**Exercise instructions:**
Copy out each line of the material below that holds the string "numbered".

**Data shown:**
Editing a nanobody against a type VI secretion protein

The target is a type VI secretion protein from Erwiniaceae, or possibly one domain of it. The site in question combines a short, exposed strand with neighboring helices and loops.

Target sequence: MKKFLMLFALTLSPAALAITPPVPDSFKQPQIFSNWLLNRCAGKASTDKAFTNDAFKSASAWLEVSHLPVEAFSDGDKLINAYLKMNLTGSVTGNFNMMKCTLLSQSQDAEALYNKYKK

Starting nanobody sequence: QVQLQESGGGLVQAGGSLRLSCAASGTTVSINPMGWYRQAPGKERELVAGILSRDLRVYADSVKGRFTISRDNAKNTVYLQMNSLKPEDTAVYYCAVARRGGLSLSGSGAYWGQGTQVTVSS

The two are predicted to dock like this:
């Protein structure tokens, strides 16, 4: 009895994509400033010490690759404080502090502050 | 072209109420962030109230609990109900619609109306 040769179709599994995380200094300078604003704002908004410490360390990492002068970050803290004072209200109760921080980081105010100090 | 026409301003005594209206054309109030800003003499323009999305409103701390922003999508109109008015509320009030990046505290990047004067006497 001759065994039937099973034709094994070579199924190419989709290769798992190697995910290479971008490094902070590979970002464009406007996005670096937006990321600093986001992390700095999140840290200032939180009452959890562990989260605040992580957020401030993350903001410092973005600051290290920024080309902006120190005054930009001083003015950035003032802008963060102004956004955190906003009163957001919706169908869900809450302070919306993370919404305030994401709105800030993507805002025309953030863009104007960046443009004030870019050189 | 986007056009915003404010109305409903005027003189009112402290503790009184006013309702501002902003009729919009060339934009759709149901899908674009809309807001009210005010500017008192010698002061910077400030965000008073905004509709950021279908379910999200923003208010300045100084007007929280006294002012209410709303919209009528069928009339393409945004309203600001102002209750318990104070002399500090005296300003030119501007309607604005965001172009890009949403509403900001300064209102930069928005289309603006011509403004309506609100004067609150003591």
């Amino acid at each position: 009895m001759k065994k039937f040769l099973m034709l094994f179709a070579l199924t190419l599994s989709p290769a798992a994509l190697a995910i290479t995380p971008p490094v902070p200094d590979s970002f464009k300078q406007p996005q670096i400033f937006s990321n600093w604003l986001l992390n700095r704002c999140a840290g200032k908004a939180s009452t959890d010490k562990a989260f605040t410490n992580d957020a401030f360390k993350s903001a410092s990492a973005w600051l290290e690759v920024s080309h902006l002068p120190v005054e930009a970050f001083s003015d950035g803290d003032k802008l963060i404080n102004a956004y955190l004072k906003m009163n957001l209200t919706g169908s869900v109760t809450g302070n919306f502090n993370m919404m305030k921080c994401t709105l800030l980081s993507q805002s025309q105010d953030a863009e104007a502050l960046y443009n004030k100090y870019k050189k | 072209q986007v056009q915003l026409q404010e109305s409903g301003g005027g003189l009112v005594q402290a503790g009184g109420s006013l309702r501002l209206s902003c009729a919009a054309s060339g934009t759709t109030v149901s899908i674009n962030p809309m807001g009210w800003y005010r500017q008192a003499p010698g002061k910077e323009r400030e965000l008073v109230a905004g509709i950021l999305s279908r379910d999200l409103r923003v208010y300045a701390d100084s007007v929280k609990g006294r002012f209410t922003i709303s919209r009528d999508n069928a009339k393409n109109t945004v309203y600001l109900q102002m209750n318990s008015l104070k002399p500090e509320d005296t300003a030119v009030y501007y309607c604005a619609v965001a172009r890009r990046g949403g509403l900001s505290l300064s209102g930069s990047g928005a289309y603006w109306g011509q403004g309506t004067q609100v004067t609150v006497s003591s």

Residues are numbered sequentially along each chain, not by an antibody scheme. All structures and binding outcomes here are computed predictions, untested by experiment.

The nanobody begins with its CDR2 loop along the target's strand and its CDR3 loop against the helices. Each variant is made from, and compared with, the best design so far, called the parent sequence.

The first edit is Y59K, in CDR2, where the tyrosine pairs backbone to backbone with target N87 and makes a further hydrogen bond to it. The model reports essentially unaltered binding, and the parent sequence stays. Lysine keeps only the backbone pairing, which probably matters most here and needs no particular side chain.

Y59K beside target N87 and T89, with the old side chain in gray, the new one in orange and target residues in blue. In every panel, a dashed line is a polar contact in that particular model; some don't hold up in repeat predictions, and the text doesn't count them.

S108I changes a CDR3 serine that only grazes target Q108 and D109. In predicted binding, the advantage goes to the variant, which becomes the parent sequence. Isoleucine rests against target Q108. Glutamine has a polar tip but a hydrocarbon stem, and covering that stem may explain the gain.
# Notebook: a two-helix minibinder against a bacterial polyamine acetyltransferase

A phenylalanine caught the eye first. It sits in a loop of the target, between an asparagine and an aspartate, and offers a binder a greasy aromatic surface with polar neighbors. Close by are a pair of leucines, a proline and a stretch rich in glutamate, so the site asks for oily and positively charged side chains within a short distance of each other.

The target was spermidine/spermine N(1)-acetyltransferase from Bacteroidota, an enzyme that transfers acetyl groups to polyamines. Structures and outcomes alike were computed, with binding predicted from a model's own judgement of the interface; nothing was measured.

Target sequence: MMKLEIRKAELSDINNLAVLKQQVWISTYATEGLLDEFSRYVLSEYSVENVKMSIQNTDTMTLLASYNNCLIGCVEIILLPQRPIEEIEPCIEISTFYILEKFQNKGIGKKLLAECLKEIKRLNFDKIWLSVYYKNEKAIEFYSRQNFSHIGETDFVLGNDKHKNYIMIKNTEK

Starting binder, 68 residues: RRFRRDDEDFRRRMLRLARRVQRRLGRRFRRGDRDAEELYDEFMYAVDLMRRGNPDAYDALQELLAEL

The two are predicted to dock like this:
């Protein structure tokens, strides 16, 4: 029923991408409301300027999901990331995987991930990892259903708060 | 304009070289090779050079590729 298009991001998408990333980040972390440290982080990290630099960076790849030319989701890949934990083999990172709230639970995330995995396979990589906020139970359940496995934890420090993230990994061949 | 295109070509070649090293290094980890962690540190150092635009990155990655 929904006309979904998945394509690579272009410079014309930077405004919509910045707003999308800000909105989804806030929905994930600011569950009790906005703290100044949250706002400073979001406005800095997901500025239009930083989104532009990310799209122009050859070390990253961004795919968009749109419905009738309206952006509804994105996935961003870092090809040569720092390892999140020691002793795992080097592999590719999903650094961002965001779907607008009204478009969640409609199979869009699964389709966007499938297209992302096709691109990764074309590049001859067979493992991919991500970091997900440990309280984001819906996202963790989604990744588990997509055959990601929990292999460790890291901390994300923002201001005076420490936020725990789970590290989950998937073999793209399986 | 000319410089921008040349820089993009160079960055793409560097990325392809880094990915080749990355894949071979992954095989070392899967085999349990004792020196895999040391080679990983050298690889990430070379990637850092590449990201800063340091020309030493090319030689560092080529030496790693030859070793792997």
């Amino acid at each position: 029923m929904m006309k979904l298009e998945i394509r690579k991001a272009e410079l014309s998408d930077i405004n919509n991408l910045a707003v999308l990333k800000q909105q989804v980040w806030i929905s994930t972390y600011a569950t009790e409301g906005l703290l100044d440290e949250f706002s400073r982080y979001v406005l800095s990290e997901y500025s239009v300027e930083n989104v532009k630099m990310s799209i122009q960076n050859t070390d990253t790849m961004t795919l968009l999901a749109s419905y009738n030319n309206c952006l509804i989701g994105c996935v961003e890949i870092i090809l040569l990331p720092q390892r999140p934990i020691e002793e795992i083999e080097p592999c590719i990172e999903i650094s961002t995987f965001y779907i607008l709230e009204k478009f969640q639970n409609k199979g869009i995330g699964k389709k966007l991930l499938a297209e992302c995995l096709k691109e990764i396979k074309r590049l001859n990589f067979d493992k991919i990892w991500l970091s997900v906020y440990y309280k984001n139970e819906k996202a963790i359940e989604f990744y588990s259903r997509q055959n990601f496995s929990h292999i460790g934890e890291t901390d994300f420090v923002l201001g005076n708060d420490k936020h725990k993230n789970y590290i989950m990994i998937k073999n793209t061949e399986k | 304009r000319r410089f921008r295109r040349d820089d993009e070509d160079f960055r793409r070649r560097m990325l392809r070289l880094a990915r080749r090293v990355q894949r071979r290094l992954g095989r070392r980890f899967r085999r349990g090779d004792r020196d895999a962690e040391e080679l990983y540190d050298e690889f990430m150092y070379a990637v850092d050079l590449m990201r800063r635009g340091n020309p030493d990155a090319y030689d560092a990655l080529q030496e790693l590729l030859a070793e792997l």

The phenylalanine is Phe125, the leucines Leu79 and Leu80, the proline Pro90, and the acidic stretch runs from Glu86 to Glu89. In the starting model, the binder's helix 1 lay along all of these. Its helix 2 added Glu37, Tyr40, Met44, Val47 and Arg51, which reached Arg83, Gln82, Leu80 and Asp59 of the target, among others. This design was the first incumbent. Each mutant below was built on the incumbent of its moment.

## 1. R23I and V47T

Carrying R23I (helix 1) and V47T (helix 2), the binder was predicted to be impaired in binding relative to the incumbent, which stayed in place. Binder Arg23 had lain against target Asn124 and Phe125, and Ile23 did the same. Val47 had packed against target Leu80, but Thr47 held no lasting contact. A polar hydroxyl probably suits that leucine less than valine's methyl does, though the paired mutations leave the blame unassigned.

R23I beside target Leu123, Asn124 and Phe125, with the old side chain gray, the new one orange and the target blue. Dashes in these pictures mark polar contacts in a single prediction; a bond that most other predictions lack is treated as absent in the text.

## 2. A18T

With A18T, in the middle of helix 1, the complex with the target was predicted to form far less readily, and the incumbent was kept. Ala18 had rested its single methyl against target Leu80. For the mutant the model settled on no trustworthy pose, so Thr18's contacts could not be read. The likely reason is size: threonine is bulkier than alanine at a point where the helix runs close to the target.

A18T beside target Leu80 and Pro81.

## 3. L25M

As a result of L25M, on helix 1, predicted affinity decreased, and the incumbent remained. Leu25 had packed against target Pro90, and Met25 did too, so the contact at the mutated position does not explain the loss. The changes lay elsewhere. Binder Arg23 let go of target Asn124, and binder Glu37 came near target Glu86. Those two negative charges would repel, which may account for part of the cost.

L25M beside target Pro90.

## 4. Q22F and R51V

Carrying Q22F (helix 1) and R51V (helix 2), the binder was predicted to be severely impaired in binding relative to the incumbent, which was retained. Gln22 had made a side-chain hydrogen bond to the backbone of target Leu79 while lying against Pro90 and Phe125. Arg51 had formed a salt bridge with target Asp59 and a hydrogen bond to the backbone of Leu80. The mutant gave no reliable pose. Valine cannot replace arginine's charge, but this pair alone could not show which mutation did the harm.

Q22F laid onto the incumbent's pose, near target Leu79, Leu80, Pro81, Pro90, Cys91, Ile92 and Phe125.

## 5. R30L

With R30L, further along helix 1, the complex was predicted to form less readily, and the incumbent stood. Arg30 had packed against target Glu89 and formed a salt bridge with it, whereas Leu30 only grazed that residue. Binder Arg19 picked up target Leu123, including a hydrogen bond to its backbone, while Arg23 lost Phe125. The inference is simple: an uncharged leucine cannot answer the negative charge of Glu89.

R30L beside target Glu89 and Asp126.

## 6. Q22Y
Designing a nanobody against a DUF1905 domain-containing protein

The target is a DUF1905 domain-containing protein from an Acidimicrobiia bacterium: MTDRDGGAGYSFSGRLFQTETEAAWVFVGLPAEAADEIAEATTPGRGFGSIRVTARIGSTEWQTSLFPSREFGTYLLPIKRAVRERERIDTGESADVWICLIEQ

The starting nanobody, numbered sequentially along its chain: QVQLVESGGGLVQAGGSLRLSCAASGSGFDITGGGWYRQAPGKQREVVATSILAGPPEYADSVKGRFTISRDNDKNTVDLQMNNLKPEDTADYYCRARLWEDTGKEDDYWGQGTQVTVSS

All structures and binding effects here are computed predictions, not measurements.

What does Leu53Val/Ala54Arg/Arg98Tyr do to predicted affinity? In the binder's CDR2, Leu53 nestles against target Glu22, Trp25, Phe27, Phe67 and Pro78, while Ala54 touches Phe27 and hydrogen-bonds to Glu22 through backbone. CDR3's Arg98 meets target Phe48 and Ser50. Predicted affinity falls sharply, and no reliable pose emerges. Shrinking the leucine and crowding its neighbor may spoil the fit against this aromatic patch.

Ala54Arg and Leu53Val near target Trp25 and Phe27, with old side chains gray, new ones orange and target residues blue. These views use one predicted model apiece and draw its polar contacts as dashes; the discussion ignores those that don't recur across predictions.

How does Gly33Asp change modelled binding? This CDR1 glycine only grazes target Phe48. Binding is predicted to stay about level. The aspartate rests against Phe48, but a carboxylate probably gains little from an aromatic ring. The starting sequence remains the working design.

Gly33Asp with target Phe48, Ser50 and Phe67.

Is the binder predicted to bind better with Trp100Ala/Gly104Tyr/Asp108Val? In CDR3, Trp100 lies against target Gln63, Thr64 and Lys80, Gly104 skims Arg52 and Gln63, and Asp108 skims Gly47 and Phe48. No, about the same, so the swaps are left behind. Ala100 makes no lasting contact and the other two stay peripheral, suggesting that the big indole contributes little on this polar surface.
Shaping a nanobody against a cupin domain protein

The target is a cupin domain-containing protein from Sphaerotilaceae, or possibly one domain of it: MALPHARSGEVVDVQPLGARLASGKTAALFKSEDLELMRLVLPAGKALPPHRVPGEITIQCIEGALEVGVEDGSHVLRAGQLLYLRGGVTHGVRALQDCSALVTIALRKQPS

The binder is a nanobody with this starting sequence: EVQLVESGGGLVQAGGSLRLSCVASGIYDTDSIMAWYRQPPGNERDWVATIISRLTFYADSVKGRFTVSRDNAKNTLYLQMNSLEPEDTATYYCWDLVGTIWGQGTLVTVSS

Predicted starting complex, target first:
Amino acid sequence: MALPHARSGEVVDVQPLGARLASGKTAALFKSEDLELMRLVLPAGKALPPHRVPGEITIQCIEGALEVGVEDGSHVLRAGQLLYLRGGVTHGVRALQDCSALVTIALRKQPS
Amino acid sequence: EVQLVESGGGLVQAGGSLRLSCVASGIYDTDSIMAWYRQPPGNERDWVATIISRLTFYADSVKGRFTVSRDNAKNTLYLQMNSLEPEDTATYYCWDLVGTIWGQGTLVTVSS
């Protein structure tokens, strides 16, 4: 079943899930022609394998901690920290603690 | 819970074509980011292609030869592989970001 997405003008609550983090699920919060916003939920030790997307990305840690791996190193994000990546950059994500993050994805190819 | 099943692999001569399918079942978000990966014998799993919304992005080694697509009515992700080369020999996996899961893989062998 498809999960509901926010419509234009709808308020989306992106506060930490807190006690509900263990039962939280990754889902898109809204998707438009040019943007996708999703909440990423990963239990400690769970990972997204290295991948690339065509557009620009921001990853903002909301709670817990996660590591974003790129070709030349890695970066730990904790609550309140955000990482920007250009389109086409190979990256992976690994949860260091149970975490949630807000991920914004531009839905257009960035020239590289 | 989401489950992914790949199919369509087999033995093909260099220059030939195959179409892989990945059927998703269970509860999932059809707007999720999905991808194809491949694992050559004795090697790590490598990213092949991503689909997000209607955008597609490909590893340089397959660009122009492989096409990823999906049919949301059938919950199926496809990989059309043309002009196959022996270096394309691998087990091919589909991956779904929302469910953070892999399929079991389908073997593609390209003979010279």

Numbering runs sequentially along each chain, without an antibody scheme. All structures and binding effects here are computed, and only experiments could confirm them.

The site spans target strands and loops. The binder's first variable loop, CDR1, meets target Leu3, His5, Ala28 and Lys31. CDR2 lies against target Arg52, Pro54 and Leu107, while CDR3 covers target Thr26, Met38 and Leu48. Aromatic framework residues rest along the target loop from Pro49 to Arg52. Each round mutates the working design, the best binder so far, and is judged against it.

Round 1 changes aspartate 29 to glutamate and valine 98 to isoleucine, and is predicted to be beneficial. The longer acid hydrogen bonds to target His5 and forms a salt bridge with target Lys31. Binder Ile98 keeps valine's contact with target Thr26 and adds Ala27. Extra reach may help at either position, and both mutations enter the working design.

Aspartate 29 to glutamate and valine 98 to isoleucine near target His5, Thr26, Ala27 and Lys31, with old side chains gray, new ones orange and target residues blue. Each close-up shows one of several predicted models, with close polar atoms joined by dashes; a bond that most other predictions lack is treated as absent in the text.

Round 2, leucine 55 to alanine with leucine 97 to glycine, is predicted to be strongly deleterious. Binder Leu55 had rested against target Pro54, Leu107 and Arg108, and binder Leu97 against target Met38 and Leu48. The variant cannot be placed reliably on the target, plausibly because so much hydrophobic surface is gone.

**Task output:**
Residues are numbered sequentially along each chain, not by an antibody scheme. All structures and binding outcomes here are computed predictions, untested by experiment.
The starting nanobody, numbered sequentially along its chain: QVQLVESGGGLVQAGGSLRLSCAASGSGFDITGGGWYRQAPGKQREVVATSILAGPPEYADSVKGRFTISRDNDKNTVDLQMNNLKPEDTADYYCRARLWEDTGKEDDYWGQGTQVTVSS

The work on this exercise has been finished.